• _TRY IT_
Only the number is wanted: state how many lines of the data below contain the word "design".
(Beginning of DATASET RECORDS)
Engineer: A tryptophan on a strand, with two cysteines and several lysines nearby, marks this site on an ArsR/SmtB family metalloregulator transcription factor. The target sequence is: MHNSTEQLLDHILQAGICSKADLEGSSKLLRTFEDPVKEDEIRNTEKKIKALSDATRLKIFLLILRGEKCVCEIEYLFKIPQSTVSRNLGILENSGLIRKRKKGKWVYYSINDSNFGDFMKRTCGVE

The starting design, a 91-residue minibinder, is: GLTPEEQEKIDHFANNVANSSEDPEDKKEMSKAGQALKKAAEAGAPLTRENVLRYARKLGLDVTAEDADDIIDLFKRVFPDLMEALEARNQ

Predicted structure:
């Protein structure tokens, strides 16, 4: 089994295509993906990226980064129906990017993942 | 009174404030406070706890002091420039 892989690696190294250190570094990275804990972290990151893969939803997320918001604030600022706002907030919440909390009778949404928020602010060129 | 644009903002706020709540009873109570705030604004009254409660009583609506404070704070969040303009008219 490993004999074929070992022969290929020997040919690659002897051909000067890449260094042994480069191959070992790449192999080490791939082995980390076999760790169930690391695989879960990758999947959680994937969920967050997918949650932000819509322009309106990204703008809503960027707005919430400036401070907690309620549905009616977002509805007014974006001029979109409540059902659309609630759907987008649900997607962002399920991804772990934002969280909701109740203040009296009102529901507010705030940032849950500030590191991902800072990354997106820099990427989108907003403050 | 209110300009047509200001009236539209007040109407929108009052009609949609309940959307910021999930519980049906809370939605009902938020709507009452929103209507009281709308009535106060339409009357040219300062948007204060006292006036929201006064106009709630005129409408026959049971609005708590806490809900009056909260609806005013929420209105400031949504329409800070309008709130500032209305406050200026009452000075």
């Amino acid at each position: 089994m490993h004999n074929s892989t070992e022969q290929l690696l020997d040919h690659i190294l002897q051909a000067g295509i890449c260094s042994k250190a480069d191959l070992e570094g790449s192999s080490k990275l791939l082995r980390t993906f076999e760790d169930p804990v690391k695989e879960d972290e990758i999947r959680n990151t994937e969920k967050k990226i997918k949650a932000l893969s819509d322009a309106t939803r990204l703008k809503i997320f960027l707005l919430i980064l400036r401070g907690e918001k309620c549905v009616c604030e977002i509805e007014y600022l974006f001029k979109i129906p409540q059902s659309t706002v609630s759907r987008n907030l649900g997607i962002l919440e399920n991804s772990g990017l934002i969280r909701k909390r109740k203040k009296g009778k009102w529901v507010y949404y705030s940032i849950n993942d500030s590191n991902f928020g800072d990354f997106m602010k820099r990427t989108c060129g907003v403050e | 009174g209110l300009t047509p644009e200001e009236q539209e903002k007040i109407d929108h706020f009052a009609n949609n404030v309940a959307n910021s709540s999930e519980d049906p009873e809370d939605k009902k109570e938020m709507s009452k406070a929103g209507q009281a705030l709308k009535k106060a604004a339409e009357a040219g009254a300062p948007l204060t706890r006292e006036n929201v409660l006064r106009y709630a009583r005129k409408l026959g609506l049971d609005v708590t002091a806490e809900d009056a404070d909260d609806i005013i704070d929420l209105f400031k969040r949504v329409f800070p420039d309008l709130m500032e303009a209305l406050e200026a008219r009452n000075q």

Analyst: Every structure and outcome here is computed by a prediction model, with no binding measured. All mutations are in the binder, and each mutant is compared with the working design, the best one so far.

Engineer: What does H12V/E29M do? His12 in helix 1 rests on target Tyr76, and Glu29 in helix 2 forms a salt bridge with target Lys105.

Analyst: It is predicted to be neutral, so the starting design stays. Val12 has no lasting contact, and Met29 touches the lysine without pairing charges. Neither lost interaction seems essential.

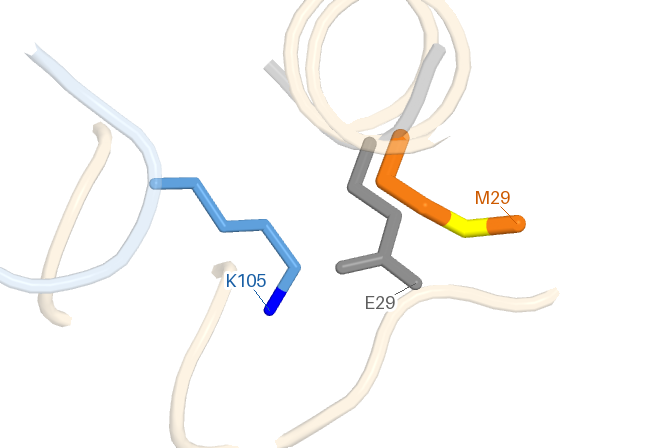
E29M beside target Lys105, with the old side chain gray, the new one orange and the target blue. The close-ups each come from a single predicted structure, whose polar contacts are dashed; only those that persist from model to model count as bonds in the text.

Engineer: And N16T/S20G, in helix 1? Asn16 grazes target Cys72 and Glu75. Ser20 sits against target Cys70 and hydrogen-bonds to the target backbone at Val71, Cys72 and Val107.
(End of DATASET RECORDS)
• _EXERCISE RESPONSE_
3